Records to use.
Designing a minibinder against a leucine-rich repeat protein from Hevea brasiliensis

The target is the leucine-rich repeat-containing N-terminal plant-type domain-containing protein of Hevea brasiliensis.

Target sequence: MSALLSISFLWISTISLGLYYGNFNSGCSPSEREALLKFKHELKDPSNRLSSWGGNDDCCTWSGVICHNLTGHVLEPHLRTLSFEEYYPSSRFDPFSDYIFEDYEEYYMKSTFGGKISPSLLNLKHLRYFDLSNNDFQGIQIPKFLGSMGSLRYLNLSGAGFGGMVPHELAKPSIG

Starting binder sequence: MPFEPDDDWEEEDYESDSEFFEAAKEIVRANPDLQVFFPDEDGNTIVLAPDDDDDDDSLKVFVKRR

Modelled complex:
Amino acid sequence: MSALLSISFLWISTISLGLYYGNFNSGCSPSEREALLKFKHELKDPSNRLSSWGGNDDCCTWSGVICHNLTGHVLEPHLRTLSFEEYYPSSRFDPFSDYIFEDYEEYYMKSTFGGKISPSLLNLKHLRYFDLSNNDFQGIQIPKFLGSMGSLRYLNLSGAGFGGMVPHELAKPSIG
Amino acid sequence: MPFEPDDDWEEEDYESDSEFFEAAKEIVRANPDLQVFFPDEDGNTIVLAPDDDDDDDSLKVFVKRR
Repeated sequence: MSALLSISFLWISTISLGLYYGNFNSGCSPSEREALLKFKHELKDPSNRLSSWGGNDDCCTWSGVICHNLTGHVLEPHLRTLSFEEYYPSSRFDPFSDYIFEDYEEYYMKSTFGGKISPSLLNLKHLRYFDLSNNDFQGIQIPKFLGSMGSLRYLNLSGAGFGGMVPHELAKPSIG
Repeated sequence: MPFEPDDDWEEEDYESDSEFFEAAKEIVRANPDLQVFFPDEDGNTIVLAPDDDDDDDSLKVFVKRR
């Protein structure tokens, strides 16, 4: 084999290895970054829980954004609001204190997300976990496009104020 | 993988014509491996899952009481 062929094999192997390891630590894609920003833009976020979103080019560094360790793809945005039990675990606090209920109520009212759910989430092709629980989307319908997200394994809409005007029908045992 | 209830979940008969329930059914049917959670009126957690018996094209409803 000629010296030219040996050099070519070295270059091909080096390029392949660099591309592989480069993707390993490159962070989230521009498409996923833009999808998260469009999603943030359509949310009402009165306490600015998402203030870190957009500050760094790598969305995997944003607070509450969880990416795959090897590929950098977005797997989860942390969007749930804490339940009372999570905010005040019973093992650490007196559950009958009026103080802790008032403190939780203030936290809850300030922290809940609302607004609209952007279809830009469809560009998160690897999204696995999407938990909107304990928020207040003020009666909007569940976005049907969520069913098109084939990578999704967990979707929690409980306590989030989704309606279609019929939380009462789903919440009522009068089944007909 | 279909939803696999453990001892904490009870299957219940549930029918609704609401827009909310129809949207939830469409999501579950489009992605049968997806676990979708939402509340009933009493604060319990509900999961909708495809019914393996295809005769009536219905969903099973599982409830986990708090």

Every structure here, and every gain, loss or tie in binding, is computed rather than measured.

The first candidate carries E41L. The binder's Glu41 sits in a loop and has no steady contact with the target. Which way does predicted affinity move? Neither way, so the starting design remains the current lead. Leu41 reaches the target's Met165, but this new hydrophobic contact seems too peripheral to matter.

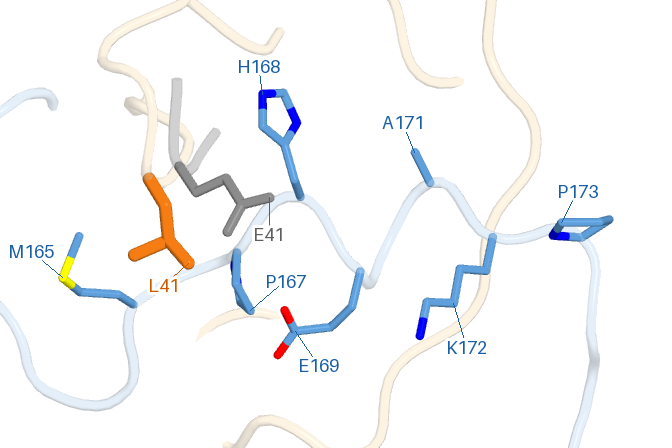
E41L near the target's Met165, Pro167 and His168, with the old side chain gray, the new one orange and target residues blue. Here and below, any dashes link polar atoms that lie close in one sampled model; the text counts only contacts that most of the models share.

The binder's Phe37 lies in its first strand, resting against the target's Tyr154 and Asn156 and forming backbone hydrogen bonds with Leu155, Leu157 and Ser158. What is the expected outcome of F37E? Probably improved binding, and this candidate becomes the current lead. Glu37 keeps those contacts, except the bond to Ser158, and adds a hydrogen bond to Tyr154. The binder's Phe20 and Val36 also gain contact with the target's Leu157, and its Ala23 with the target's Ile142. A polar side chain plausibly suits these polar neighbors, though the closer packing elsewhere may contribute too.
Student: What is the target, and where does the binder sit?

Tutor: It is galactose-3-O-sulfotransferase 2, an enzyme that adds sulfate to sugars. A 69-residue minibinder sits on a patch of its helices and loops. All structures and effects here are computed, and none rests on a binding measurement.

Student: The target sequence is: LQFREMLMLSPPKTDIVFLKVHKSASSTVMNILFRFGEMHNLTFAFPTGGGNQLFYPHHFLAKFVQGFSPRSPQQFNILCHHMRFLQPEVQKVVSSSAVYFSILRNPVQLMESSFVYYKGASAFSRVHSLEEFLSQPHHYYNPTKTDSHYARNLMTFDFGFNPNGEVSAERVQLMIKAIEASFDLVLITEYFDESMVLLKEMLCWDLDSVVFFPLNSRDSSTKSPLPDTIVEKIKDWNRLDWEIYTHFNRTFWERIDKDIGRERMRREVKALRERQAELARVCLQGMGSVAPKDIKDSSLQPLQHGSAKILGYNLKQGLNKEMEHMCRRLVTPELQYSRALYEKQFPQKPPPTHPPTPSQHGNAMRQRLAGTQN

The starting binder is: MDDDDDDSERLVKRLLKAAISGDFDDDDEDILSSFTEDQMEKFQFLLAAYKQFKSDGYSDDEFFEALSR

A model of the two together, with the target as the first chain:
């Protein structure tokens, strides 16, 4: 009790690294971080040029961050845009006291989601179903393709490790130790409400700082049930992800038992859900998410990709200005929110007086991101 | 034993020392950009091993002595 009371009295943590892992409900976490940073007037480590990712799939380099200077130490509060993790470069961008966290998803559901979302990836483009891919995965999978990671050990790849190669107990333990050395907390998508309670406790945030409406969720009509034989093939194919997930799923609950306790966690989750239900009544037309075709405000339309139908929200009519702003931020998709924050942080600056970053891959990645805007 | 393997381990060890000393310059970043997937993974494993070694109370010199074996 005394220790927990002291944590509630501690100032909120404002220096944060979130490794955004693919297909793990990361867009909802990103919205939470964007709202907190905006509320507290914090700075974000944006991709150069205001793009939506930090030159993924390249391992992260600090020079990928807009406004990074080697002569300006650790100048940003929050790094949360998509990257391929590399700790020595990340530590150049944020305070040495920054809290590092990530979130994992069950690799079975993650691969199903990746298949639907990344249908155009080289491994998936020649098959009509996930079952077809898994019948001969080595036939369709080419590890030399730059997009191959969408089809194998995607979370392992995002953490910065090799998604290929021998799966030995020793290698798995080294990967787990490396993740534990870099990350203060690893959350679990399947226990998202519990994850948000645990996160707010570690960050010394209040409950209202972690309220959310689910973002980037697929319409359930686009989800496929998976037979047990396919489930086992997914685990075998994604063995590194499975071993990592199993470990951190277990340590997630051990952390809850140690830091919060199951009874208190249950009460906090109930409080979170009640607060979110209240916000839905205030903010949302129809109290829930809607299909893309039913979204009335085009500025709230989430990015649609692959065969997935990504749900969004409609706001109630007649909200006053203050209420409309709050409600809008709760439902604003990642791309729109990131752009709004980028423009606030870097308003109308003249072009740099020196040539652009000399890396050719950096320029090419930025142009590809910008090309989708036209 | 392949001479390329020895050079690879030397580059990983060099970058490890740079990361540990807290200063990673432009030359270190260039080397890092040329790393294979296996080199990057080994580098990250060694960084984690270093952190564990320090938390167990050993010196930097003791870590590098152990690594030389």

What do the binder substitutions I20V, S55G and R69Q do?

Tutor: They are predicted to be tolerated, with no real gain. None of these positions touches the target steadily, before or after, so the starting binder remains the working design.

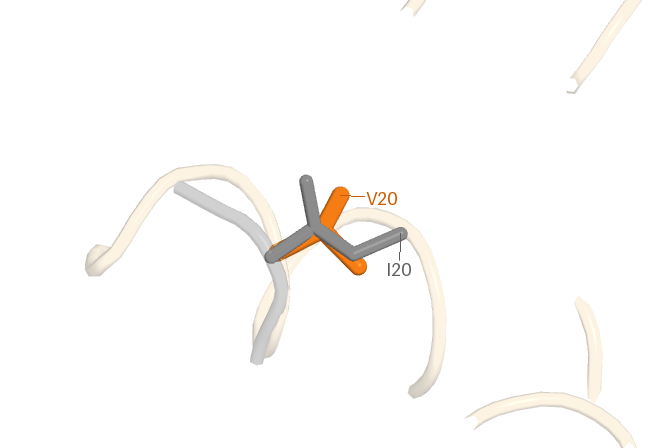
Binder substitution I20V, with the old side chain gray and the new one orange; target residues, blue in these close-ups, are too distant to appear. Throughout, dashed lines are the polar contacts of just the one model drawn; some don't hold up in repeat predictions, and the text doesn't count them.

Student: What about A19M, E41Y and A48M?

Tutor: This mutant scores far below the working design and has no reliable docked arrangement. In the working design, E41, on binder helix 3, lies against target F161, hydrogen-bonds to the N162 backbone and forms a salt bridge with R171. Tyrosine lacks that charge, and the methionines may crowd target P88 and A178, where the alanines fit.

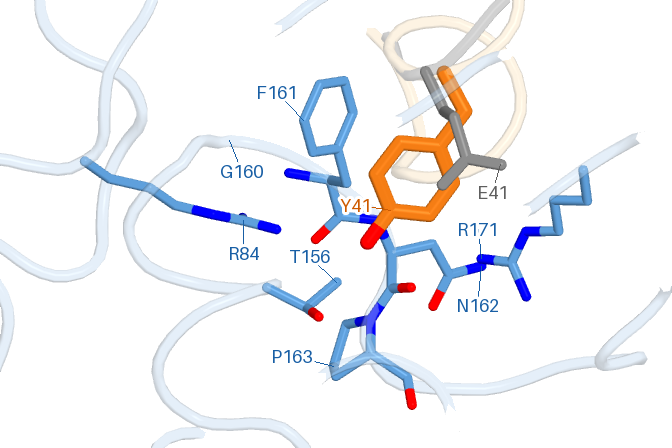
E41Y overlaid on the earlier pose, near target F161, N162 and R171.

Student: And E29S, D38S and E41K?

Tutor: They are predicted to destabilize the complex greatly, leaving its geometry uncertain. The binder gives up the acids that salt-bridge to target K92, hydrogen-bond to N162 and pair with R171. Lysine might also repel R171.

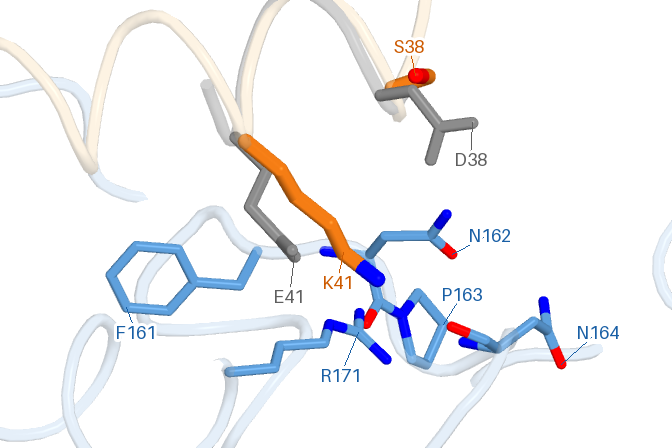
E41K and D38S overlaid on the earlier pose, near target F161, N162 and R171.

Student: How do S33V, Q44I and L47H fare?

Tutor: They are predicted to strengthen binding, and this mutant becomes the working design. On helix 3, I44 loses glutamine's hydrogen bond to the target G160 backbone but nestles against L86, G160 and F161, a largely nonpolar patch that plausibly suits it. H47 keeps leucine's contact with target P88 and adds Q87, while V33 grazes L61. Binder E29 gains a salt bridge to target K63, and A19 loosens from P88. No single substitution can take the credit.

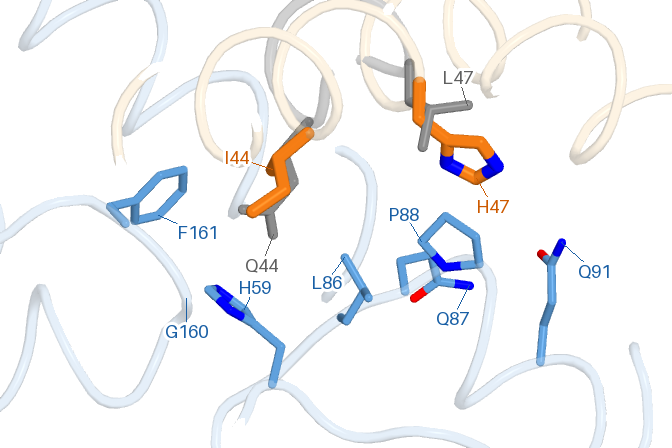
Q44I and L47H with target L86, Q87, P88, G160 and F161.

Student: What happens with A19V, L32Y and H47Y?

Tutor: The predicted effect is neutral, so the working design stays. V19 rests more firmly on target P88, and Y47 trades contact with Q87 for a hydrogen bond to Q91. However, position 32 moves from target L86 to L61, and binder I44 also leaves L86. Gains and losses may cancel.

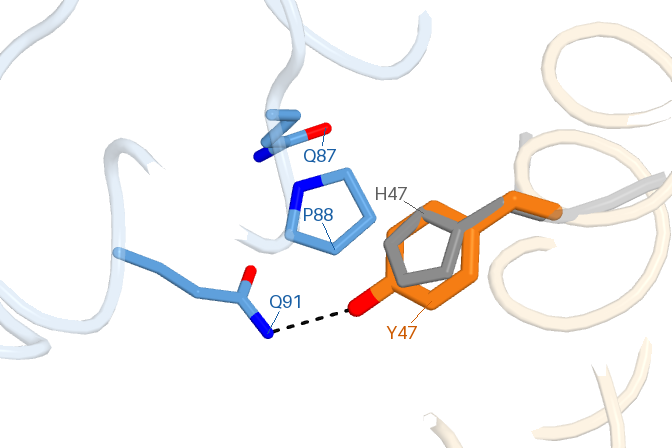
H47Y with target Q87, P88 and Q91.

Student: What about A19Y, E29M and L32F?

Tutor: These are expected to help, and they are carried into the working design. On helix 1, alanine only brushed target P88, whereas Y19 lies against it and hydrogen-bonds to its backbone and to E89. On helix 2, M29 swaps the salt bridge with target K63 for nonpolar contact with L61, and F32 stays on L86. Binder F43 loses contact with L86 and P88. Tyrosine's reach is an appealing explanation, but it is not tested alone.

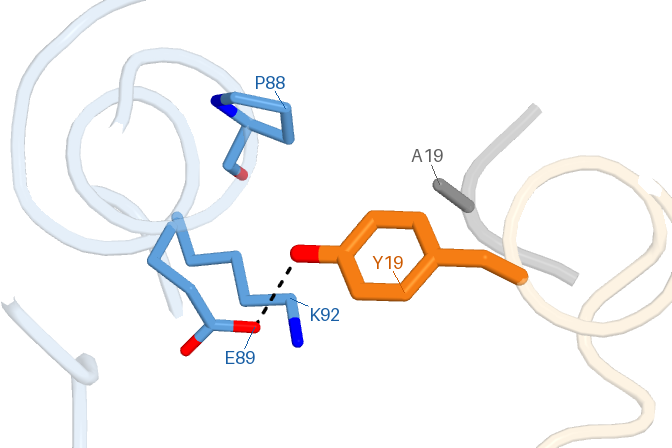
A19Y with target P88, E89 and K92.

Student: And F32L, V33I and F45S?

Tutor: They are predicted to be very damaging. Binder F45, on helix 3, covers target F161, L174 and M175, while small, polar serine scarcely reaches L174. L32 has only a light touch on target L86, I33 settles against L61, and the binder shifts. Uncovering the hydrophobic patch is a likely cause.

Your goal.
Some lines above may contain the string "rich". State how many of them the records have, and nothing more.

Exercise output.
2